Having built up a following in Kerry since 2000, the brothers have since opened outlets in Killarney, in McCambridge's, Galway, in Kinsale, and six weeks ago opened an ice-cream counter in the Powerscourt Townhouse in Dublin. They also have a blog, icecreamireland.com, which features some of their winning recipes. No secrets here, then. "I'm suspicious of secret recipes," says Sean. "We're constantly trying out new flavours, seeing what works and what doesn't. There are endless possibilities to what flavour you can put in ice cream. People always want to talk about the wilder, wackier flavours, but for me, doing vanilla right is one of the hardest jobs you're likely to have. After all, if you don't get the simple things right, you might as well not be in business."

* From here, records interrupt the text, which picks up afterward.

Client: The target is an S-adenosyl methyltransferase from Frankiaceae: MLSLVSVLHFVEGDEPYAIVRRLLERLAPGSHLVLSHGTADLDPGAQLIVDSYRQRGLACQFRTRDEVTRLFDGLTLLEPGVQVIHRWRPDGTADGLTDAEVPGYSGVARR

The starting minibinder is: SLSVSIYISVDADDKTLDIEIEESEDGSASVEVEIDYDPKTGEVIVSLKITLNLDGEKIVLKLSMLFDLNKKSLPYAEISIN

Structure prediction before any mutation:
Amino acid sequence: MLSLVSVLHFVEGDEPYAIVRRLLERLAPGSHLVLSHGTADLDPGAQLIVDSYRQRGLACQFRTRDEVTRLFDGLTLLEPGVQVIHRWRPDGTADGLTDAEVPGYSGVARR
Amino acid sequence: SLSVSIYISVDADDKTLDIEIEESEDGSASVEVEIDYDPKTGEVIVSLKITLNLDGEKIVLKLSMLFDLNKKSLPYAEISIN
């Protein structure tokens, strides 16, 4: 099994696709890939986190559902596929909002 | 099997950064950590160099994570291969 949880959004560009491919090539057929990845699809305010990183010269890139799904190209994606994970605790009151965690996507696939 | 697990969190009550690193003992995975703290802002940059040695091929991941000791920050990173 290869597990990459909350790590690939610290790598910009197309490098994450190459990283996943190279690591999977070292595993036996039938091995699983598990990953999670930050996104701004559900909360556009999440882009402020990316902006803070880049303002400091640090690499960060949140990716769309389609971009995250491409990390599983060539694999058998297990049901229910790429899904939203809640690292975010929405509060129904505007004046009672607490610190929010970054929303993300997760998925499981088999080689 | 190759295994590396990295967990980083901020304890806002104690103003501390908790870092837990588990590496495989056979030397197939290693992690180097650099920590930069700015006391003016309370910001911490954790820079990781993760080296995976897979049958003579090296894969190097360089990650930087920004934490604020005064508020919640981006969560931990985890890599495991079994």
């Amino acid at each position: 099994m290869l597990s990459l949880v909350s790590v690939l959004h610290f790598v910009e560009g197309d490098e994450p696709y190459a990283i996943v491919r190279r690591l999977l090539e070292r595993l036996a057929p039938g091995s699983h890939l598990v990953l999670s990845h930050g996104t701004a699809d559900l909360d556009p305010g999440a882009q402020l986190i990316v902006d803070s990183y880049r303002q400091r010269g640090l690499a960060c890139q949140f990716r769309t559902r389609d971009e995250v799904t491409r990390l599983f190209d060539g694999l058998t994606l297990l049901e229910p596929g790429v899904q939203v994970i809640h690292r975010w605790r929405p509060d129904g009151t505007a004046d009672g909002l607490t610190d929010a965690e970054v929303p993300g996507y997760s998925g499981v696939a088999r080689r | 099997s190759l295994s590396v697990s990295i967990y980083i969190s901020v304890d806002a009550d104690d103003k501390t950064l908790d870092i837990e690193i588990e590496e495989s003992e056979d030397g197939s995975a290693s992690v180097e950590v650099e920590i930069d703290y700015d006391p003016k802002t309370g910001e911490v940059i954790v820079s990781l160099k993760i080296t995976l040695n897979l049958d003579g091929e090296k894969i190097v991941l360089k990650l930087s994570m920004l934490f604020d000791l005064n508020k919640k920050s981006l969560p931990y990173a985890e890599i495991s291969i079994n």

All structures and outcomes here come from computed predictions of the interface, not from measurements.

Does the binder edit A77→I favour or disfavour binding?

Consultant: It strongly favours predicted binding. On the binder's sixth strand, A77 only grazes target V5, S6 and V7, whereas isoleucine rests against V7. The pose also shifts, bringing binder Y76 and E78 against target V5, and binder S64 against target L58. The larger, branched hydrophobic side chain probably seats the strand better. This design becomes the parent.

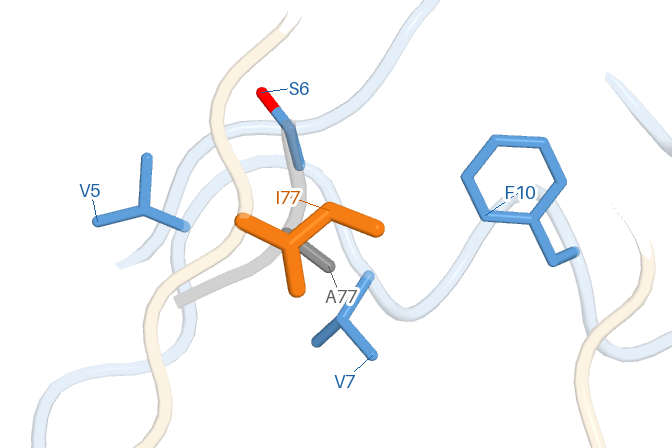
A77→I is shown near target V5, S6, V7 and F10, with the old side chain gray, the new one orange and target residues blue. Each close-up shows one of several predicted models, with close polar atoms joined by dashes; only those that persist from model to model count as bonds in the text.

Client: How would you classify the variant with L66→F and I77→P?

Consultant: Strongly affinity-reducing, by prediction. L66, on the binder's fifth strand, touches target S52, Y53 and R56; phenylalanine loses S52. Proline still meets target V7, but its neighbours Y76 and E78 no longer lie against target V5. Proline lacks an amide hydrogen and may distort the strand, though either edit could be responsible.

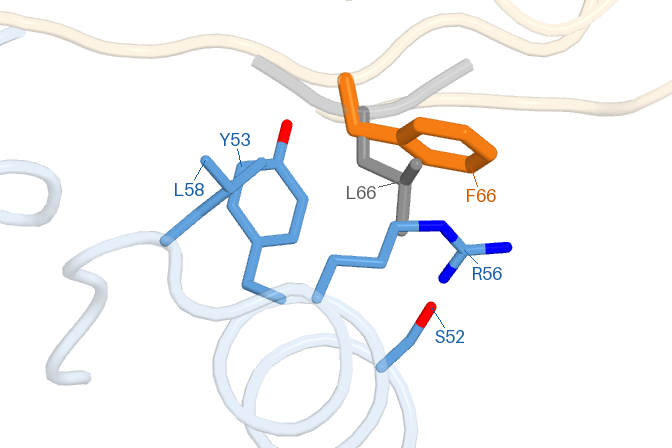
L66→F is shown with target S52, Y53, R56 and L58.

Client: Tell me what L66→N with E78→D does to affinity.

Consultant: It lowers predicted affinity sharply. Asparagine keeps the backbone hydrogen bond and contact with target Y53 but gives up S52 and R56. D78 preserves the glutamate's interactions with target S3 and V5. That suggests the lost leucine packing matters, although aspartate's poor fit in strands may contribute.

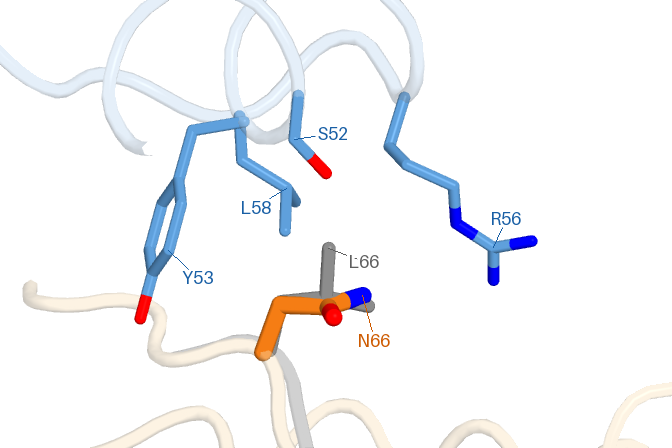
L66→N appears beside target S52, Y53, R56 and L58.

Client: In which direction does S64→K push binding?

And because of his dedication to the cause – he even attended an ice-cream course in Penn State University – Sean believes there's no reason why Ireland, with Murphy's leading the charge of course, can't be acknowledged as one of the great ice-cream-producing countries of the world. "There's no reason why we can't do it; we have the best milk of anywhere in the world. And if you look at Europe as a whole, there's more ice cream consumed in Ireland than in Italy or Spain. It's nothing to do with the weather." Stick that in your 99.